The one exception from the rule in German media, as I see it, was Burda, where Jürgen Todenhöfer, who is now known as a peace activist, was a top manager for 20 years. Burda grew from the small French occupied zone, so it was licensed by France, and mostly follows the French line. The Soviets had their influence in eastern zone and GDR media, which they took over after the US broke their agreements with the Soviets to create a common German media landscape managed by all allies together, but these media were eradicated in the German reunification 1990, except one small paper selling about 10.000 copies daily, the Junge Welt.

"Do they subsidize political parties?"

Well, at least they did finance politicians to get control of all parties. In the video I linked in the comment above, hear CIA agent Tom Braden say, the CIA gave any German polititian money whenever he said he needed it to fight against communism. That worked out well. First the CIA took over the SPD and the unions in this way and made them accept founding the Bundeswehr and joining the NATO. A few decades later the greens were founded as a US-critical peace party, but then they were influenced to become a staunch pro-NATO, pro-US war party, and now a similar process of being put on a pro-US-line is well under way for the left party.

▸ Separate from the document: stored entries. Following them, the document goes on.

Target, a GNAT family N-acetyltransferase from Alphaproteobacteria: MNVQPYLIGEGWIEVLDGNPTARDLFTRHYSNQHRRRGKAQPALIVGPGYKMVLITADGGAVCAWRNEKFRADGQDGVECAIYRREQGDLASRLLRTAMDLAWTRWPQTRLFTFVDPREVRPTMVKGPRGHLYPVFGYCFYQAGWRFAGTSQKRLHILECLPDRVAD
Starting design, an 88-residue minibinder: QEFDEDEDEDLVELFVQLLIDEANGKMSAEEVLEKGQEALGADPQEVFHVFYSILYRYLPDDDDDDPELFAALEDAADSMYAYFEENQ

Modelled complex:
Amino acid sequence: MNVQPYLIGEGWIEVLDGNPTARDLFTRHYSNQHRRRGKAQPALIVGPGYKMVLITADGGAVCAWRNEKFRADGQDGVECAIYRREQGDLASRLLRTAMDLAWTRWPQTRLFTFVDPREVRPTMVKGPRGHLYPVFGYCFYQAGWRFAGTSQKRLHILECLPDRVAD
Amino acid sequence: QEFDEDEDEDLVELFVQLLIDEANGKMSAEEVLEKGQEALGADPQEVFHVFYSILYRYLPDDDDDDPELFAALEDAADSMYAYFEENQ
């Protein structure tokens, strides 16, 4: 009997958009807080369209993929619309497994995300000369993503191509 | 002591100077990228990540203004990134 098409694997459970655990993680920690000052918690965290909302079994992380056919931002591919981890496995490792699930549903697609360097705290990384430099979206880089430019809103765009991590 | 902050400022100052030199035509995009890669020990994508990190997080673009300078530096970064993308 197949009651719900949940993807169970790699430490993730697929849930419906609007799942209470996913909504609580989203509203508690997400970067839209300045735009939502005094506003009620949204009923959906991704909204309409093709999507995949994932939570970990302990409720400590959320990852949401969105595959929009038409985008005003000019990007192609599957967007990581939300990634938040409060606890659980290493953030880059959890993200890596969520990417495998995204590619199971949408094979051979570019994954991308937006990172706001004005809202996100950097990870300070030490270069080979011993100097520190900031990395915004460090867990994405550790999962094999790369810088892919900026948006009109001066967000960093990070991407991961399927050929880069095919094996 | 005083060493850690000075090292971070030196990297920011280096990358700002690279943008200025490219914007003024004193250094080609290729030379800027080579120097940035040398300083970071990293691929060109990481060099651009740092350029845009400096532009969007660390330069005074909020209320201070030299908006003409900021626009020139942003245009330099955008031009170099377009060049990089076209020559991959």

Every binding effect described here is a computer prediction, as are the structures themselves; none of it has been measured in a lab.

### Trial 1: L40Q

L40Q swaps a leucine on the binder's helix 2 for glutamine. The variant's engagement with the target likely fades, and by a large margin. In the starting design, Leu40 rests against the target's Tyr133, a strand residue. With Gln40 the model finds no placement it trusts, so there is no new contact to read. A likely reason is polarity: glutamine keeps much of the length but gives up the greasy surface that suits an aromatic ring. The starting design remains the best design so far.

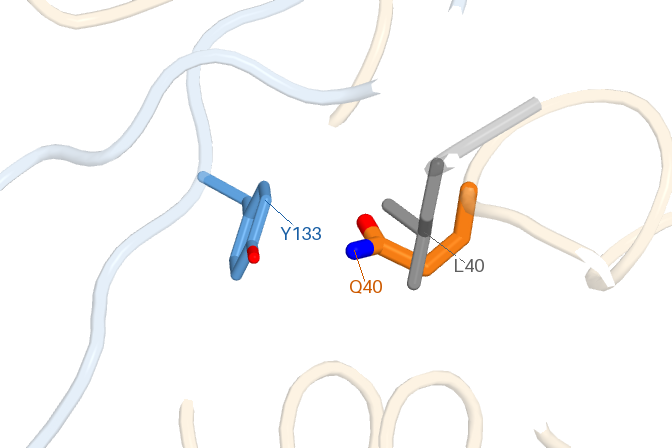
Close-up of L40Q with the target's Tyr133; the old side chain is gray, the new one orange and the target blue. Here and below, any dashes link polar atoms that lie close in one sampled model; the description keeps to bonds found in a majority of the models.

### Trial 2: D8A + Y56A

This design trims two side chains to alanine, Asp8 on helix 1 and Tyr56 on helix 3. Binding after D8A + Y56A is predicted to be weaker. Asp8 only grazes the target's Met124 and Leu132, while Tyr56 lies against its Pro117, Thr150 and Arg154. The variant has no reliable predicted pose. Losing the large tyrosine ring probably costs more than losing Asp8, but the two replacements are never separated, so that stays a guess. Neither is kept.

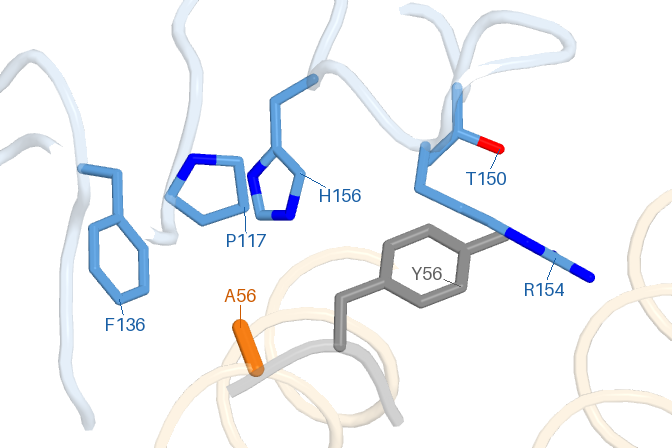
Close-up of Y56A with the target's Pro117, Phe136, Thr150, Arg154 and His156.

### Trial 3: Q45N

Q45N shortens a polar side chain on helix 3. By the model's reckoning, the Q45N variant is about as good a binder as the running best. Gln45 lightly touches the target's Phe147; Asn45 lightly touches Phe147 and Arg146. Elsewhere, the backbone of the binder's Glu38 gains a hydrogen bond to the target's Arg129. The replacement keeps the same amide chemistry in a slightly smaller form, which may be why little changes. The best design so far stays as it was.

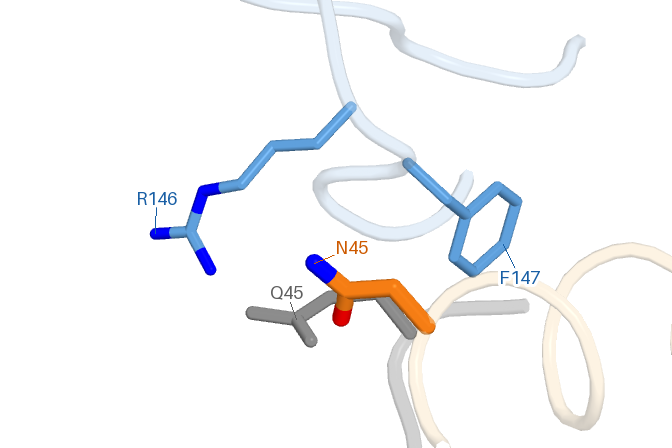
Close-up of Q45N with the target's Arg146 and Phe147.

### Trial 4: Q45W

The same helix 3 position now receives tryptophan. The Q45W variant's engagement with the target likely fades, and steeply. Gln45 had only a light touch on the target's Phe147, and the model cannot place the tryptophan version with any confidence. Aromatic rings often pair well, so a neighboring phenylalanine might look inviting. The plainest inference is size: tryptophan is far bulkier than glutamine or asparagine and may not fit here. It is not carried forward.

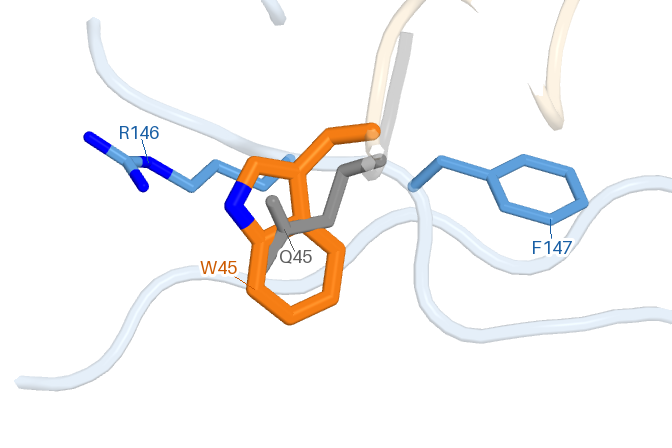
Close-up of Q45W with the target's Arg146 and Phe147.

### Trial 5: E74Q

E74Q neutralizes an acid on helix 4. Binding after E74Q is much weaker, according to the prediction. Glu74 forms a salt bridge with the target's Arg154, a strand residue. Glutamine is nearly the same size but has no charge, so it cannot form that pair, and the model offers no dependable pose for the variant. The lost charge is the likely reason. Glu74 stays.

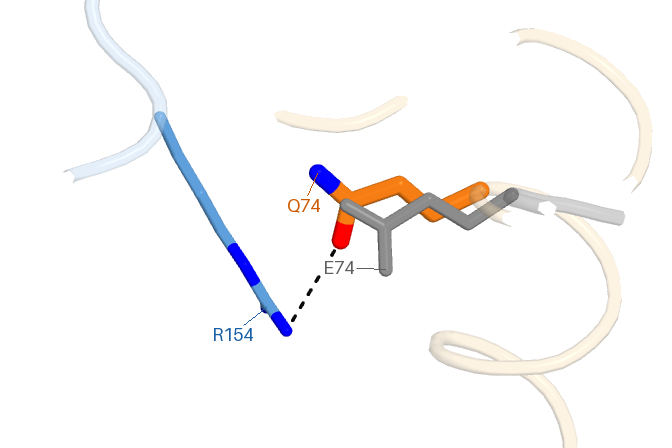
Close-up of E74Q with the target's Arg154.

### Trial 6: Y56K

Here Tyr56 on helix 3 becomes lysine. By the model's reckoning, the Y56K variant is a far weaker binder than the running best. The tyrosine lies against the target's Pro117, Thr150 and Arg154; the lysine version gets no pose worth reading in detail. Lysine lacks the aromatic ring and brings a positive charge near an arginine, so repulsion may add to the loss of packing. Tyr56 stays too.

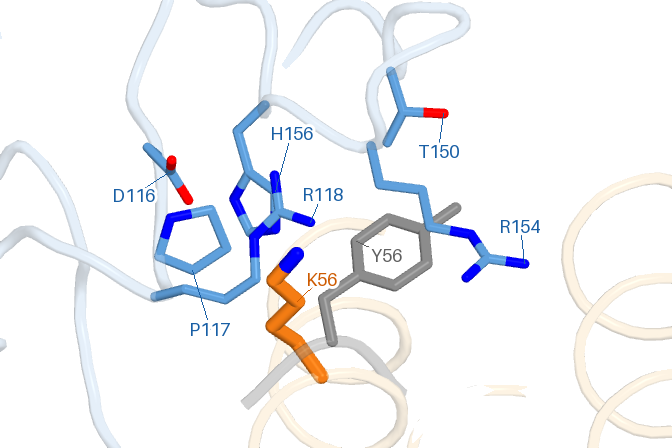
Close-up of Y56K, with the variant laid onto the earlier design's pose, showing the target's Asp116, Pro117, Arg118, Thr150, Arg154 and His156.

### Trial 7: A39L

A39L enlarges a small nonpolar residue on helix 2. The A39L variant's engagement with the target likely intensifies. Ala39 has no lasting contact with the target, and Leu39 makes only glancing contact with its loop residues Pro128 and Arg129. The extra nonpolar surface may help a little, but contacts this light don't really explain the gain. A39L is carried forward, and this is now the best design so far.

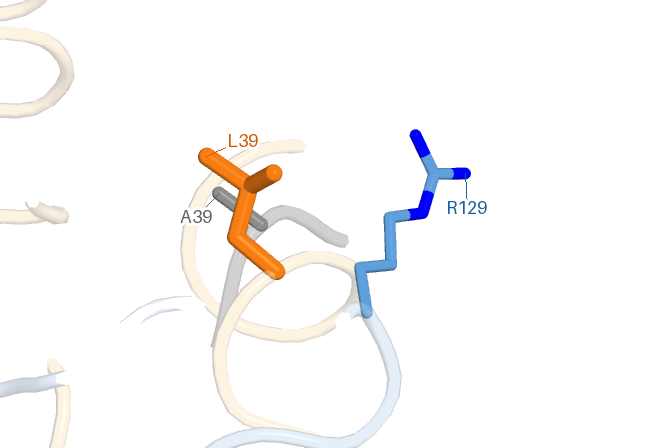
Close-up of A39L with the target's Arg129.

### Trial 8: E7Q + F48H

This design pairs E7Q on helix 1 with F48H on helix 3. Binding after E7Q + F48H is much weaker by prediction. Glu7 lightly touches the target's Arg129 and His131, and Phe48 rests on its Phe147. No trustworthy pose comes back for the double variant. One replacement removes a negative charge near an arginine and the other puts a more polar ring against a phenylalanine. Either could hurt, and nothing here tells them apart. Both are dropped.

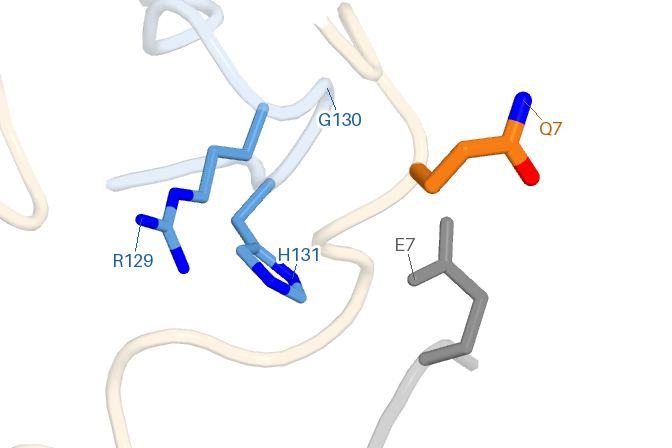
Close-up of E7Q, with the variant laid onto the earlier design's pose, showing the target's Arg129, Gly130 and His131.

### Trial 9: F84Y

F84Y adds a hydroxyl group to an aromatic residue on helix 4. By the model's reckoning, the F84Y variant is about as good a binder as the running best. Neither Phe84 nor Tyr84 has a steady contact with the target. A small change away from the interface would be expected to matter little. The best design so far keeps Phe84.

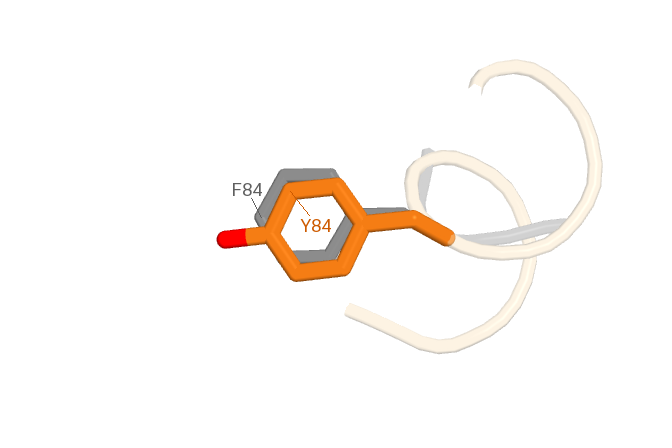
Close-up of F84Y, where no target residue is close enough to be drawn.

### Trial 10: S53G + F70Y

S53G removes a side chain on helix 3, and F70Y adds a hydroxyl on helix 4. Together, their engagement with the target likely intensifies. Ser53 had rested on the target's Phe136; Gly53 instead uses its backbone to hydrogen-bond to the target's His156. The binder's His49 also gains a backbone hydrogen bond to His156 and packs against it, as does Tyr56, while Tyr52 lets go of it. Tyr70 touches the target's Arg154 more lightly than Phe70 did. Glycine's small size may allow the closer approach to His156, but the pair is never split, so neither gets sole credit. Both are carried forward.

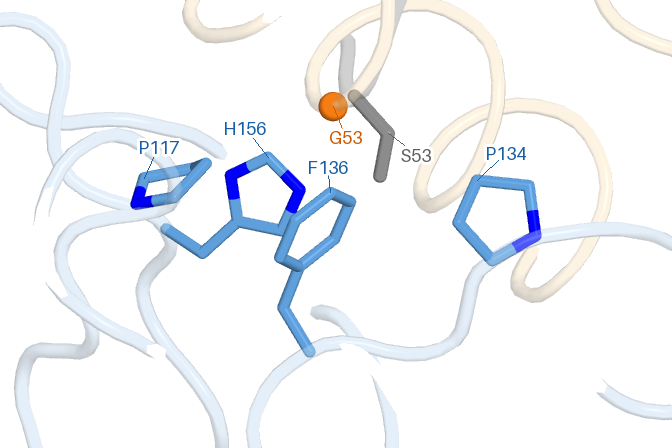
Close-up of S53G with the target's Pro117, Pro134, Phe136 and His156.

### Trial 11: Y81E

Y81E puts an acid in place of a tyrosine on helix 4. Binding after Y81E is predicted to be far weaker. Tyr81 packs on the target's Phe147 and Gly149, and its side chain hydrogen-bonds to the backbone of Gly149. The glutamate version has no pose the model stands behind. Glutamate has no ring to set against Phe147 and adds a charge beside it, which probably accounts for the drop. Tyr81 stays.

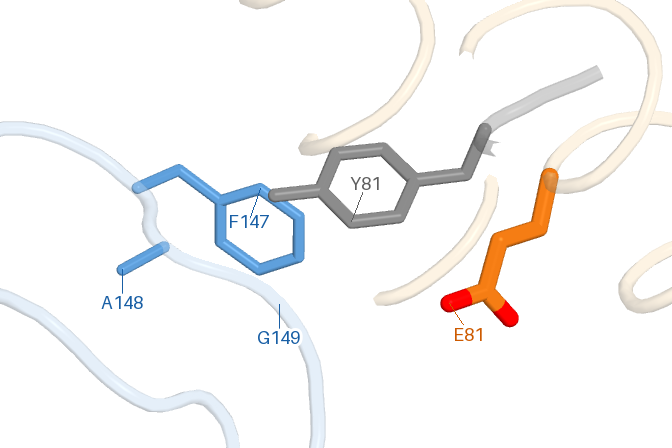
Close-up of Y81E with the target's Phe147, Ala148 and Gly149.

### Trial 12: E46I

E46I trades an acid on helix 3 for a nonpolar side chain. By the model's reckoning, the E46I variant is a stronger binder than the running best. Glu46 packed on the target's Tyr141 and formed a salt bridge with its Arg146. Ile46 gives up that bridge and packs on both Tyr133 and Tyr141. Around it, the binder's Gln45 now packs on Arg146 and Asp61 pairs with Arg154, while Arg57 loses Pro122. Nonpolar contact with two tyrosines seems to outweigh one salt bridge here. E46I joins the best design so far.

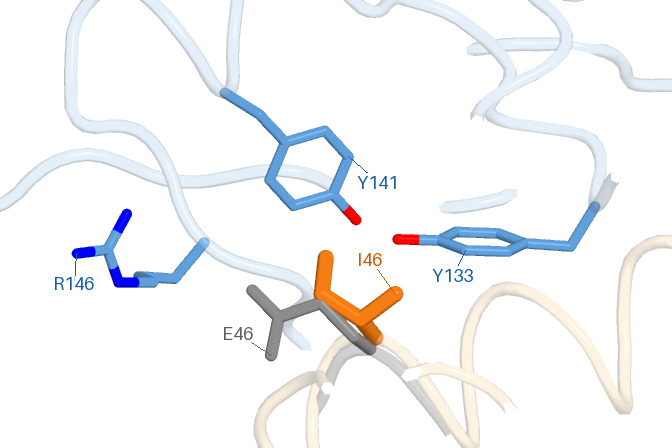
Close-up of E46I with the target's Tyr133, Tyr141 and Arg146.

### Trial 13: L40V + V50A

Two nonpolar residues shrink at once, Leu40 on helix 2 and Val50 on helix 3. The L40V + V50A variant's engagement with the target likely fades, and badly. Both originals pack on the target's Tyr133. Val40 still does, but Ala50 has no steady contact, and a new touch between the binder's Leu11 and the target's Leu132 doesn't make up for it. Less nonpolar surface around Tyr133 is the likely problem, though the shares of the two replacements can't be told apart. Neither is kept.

From what I see, this work is nowadays likely not done by CIA money, but has been privatized and is done now by selective media support, think tanks and financing and organizational support from foundations. But, of course, I wouldn't rule out direct CIA hands in that process, neither. It's a well establihed fact, that during the cold war the CIA had their hands in almost everything of importance in Western Germany - of course all in the name of the higher good of fighting against the evil of communism. However, after the end of the cold war and the demise of communism in eastern Europe, there was never anything which would have indicated that the CIA ended their massive use of agents of influence in Germany accordingly.